陈皓抽走了双手,快步出了屋子。赵荣强顺势望向窗外,见一个胖子架着手臂,进了花花棋牌室的大门。让陈皓紧张的是这个不速之客,并非自己。赵荣强自嘲地笑了,他确实是操心的命,任何超出掌控的人、事,都容易让他多虑。

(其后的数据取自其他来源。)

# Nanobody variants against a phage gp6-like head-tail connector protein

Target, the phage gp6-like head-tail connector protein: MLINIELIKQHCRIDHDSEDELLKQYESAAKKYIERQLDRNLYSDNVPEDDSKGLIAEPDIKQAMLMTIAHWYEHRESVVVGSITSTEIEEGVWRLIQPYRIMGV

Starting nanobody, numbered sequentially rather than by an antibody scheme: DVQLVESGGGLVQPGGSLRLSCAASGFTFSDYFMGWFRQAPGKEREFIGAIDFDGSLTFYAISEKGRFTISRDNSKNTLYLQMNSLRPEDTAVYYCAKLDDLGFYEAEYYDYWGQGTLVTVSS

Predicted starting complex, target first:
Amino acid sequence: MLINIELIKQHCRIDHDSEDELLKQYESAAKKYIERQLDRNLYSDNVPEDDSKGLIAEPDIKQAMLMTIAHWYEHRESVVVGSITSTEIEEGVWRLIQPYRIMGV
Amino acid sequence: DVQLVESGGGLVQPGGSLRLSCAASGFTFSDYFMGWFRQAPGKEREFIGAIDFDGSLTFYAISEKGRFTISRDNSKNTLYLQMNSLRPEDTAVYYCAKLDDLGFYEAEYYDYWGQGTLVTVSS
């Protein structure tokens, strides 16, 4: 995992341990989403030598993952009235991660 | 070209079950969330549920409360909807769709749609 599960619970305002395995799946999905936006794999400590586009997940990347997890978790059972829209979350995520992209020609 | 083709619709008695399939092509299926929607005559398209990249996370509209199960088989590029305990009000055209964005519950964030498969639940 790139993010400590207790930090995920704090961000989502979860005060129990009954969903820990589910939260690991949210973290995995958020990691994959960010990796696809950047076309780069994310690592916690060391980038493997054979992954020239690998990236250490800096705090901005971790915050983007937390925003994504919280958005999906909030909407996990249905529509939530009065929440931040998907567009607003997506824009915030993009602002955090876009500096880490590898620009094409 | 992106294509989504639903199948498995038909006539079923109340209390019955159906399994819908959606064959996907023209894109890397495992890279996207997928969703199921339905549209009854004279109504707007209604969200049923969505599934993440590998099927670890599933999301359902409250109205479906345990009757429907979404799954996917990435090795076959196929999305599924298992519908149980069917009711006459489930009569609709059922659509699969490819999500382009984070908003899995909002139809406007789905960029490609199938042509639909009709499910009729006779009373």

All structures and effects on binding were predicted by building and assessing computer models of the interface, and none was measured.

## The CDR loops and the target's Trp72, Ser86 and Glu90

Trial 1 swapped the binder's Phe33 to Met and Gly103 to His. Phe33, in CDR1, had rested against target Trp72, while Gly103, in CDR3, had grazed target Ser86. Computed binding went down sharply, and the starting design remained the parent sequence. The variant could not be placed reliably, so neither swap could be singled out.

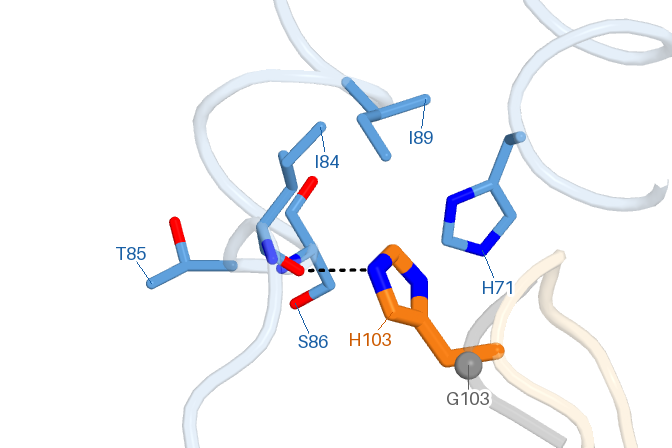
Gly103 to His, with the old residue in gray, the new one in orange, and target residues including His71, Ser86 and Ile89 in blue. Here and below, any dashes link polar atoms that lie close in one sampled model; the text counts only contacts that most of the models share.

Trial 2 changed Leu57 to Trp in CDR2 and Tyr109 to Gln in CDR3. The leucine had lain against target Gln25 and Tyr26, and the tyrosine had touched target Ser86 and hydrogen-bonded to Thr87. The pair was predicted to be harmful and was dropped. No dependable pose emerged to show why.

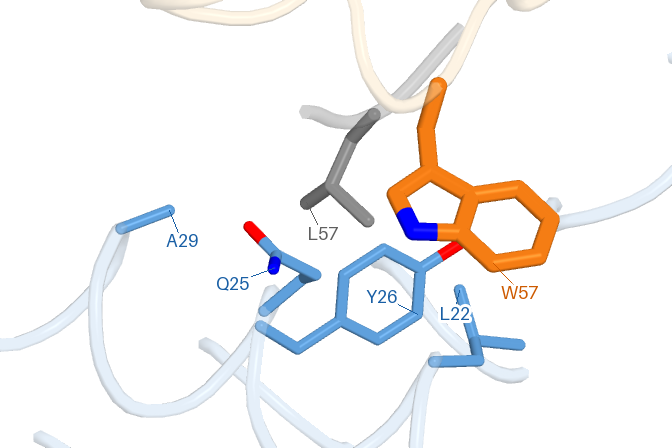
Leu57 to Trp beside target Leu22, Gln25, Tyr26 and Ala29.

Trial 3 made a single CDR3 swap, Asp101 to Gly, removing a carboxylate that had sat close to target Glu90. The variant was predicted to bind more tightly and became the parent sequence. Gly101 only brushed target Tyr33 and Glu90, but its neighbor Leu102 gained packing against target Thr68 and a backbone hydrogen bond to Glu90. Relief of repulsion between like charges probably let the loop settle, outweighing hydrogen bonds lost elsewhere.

等了一会儿,赵荣强终究放心不下店里,决定自己去看看。他跛着脚下了楼,没走两步就被街坊的小姑娘从后面抱住了大腿。五岁大的孩子毫不认生,反而是她的外婆孙老太急火火地挥着手,让她赶紧回来,别打扰爷爷。
赵荣强摆了摆手,让老人安心。
“怎么了,宝贝?”
赵荣强蹲下,与女孩视线齐平。他看到自己裤脚夹着颗红色的珠子,就随手递给了她。小姑娘肉乎乎的小手握着珠子,嘴角挤出更大的笑容。她一张嘴,将珠子吞进嘴里。赵荣强一惊,迅速掐住她的双颊,从舌头根处抠出了珠子。
小姑娘吓得哭了起来,但赵荣强如释重负。
嘭。
棋牌室中一阵**,短促的碰撞声夹杂着惊呼声一起传出。牌客们从大门拥出,先一步跑出来的人又忍不住停下脚,半张着嘴往门里张望。
赵荣强将小姑娘交给她外婆,急忙进了棋牌室,只见里面一片混乱,几张麻将桌翻在地上,刚才的胖子坐在正中,挑衅似的舔了舔酒瓶口。